The Future of Political Islam in Central Asia
Central Asia’s maintenance of a pre-Cold War governance mentality has done it much harm. Until recently, Central Asian governments manipulated an already apathetic society into rejecting any political or religious activism that was not rooted in state authority. Recently, things have changed. Governance and security have globally become entangled with technology and social media. Furthermore, new political and religious movements are reshaping populations’ perceptions of authority and activism.
The governance hurdle of the 21st century is a state’s ability to balance authority and individual autonomy. This autonomy allows an individual to pursue a political or religious identity. The ability of the state to provide security is no longer defined by its skill in handling international relations alone. Today, states must also navigate populations awakening to new ideas about politics, economics and society.
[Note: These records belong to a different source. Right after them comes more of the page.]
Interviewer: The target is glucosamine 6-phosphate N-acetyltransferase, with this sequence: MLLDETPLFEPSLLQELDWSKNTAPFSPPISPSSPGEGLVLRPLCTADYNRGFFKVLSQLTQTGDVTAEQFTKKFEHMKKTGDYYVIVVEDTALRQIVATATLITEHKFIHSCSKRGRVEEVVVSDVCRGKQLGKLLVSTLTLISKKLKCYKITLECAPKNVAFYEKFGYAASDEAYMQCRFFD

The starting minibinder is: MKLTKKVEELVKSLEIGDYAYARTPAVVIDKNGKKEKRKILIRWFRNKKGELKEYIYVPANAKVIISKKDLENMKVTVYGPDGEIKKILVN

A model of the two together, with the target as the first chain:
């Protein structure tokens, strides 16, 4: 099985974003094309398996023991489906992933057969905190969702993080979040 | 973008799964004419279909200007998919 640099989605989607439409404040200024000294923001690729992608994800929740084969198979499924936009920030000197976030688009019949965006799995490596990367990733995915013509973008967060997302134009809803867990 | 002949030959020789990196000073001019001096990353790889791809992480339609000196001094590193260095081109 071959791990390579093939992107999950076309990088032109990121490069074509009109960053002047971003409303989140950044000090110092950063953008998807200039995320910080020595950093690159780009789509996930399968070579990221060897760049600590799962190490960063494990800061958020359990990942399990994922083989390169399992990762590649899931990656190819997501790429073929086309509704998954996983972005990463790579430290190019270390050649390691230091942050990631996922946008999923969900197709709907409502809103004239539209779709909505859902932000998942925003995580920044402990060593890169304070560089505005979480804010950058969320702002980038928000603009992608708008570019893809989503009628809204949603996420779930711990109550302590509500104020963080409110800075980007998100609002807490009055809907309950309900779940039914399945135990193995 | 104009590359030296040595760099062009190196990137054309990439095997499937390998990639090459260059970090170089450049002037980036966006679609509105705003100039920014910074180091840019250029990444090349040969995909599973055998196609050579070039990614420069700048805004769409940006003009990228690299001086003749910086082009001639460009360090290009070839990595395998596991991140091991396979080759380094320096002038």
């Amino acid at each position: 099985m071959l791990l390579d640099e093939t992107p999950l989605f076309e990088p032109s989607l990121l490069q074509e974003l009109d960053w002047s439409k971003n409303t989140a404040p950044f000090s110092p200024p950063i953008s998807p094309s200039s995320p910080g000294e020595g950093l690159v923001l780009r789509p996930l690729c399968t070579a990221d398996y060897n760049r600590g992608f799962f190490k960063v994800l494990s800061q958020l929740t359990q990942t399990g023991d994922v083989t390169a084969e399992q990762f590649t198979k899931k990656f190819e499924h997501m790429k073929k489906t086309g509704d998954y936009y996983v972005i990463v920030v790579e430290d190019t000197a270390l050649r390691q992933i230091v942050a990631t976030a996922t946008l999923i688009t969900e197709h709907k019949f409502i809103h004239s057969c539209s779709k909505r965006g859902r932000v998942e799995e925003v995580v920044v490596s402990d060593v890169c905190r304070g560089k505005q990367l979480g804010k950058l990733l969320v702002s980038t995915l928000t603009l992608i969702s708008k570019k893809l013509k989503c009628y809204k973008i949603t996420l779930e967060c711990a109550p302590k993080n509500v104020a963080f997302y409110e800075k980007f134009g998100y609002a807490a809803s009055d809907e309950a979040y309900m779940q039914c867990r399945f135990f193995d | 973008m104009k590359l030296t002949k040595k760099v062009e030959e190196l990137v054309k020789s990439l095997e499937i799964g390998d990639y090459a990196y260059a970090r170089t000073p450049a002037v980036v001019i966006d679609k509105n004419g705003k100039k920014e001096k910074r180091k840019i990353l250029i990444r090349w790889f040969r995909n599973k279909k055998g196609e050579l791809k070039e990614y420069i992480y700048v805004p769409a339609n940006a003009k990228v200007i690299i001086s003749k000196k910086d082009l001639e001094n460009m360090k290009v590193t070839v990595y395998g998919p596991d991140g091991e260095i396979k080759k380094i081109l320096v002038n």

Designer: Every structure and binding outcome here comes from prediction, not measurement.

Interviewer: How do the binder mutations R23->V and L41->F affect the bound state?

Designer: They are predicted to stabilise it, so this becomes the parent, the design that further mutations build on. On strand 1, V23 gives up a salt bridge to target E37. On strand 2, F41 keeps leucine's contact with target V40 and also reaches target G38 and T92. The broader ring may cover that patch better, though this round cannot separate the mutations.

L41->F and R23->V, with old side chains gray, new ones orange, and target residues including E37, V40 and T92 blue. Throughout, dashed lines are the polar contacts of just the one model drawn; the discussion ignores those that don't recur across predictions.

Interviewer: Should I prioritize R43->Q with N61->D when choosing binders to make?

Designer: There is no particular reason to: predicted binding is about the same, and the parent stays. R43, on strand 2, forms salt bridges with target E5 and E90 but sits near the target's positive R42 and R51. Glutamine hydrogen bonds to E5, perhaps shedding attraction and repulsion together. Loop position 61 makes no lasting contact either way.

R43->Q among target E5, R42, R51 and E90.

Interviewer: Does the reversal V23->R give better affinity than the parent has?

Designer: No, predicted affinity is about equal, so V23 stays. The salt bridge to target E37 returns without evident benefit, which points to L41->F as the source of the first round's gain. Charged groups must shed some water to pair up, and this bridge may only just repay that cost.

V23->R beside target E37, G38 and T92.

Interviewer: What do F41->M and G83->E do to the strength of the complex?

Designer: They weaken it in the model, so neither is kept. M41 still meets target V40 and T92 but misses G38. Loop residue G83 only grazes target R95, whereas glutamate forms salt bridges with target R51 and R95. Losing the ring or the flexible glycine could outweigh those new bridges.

Some new ideas are propagated by radical religious forces and religious pluralism is the best way to counter them and prevent them from taking over the apparatus of the state or exploit its security vulnerabilities.
Religious pluralism is no cure for the disintegrating ties between Central Asian states and regional Islamic organizations. Nonetheless, it does create transparency and tolerance among religions through dialogue that reveals and corrects against extremist ideologies. Extremism thrives on ‘underground’ energy, and strict secularism provides a framework for this. State-sanctioned crackdowns in order to contain extremist ideologies are only catalysts, as increased activity in Pakistan and Afghanistan shows.
State-protected religious pluralism, alternatively, institutionalizes a self-correcting mechanism through freedom of speech and demonstration. It reveals the true faces of extremism and moderation. Should states choose to engage political Islam through religious pluralism, they would reduce the ability of Islamic extremism to manipulate governance, security, and development threats within the region.
The views expressed in this article are the author’s own and do not necessarily reflect Fair Observer’s editorial policy.